Low-Frequency Oscillations in Optical Measurements of Metal-Nanoparticle Vibrations

Date

2022-06-14

Department

Program

Citation of Original Publication

Ahmed, Aftab, et al. "Low-Frequency Oscillations in Optical Measurements of Metal-Nanoparticle Vibrations." Nano Letters (14 June 2022). doi:https://doi.org/10.1021/acs.nanolett.2c01339

Rights

This work was written as part of one of the author's official duties as an Employee of the United States Government and is therefore a work of the United States Government.
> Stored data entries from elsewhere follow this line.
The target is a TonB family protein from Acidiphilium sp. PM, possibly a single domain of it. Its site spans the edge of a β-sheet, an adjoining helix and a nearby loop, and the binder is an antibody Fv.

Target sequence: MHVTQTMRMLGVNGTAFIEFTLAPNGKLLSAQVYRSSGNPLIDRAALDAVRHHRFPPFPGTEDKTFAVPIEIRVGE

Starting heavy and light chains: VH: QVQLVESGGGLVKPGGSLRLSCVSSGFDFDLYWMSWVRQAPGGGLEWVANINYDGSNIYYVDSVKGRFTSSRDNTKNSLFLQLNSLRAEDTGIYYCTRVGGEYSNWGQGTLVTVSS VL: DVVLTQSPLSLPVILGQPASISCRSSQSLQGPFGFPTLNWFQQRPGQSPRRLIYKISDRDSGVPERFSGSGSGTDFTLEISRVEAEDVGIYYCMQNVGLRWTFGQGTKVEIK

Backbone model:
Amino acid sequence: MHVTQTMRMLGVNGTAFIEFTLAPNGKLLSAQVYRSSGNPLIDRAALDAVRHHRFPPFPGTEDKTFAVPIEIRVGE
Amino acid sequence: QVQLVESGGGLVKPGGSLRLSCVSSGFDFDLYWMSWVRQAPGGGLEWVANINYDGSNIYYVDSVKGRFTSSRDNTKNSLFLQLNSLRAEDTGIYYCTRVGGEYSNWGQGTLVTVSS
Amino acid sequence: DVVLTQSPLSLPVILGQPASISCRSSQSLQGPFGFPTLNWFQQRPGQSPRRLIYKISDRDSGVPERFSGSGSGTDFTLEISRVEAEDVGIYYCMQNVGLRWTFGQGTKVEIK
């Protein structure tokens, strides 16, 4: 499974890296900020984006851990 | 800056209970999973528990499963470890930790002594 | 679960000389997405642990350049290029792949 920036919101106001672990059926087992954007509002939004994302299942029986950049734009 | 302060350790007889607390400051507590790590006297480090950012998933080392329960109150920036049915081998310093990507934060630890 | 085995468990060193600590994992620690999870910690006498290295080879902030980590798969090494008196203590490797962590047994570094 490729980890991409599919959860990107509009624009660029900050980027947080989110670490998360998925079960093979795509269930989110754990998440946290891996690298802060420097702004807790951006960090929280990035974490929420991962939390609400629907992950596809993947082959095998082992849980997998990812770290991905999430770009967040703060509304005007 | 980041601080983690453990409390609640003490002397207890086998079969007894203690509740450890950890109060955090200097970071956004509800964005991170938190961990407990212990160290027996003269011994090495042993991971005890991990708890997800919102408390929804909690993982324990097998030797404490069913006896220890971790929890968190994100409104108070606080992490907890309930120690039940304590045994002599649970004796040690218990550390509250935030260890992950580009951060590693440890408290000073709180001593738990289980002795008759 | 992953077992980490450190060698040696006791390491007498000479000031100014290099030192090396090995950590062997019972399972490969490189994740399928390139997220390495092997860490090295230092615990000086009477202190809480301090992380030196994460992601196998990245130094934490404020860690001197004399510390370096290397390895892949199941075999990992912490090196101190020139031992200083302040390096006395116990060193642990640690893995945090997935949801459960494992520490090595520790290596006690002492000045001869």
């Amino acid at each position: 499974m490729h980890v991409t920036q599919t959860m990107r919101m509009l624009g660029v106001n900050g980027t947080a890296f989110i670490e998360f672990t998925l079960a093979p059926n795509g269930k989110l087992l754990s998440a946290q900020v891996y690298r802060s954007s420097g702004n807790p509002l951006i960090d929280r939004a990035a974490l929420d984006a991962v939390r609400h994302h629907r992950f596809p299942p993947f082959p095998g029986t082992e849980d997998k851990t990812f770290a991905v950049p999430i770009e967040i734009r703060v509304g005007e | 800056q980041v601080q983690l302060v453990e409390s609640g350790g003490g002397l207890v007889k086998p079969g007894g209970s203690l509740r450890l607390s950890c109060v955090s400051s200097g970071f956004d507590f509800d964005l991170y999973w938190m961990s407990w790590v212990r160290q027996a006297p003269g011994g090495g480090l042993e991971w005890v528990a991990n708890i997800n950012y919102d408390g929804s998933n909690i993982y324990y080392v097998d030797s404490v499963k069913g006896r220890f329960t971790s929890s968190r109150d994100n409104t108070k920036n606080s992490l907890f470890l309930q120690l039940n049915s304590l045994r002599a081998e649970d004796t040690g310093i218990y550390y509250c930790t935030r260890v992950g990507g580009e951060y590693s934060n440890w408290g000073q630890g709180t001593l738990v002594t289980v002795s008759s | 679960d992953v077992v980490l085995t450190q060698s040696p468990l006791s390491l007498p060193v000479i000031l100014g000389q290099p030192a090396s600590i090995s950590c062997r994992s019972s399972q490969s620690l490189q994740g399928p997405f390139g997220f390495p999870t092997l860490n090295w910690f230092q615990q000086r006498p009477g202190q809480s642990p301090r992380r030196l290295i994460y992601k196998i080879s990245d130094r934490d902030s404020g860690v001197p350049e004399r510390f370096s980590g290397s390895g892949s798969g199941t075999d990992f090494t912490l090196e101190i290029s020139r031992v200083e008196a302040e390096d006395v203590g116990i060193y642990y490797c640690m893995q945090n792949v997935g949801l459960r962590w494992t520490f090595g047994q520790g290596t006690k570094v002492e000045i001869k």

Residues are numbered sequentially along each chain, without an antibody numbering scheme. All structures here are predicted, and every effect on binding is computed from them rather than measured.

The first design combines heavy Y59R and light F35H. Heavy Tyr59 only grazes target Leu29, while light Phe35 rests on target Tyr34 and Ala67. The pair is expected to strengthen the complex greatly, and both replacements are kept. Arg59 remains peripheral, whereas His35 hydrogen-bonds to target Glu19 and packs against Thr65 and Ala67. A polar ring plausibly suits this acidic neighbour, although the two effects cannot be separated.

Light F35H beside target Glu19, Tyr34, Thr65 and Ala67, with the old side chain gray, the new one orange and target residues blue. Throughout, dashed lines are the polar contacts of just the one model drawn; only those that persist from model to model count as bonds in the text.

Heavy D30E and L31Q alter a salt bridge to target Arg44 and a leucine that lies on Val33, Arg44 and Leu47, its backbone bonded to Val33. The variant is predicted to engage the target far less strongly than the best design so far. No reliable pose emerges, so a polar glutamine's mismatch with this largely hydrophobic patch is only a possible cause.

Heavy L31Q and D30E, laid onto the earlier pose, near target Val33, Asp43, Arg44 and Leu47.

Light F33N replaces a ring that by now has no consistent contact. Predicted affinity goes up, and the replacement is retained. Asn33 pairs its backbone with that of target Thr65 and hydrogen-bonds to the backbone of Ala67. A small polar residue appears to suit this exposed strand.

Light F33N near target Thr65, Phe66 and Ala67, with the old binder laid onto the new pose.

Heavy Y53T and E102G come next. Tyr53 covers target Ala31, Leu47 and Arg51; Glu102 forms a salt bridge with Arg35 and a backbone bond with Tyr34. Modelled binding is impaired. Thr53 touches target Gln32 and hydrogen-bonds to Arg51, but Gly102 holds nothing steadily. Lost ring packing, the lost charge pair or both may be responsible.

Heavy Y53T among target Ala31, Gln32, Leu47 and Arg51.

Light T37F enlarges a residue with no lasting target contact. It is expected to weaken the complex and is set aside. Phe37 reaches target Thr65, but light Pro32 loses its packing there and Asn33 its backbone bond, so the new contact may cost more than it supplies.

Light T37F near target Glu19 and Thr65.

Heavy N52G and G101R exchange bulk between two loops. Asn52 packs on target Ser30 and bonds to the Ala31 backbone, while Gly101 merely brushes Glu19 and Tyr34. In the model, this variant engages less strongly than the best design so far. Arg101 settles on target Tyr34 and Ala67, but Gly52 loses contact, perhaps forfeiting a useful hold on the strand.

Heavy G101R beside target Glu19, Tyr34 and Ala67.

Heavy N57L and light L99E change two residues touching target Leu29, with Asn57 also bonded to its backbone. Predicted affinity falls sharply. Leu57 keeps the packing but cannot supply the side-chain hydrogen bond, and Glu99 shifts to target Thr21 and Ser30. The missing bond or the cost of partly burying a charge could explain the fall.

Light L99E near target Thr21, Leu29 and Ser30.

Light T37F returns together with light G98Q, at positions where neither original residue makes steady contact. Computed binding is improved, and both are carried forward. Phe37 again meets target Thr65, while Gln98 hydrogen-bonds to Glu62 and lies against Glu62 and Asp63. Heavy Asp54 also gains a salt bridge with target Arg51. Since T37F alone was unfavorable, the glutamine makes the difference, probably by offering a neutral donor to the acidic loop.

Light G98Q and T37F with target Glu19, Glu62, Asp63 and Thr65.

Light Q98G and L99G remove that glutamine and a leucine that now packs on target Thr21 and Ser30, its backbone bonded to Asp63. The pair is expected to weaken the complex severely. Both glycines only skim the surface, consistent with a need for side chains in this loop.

In accordance with 17 U.S.C. 105, no copyright protection is available for such works under U.S. Law.
Public Domain Mark 1.0

Subjects

Abstract

Time-resolved optical measurements of vibrating metal nanoparticles have been used extensively to probe the ultrafast mechanical properties of the nanoparticles and of the surrounding liquid, but nearly all investigations so far have been limited to the linear regime. Here, we report the observation of a low-frequency oscillating signal in transient-absorption measurements of nanoparticles with octahedral gold cores and cubic silver shells; the signal appears at the difference of two mechanical vibrational frequencies in the particles, suggesting a nonlinear mixing process. We tentatively attribute this proposed mixing to a nonlinear coupling between a vibrational mode of the nanoparticle and its optical-frequency plasmon resonance. The optimization of this nonlinear transduction may enable high-efficiency opto-mechanical frequency mixing in the GHz–THz frequency regime.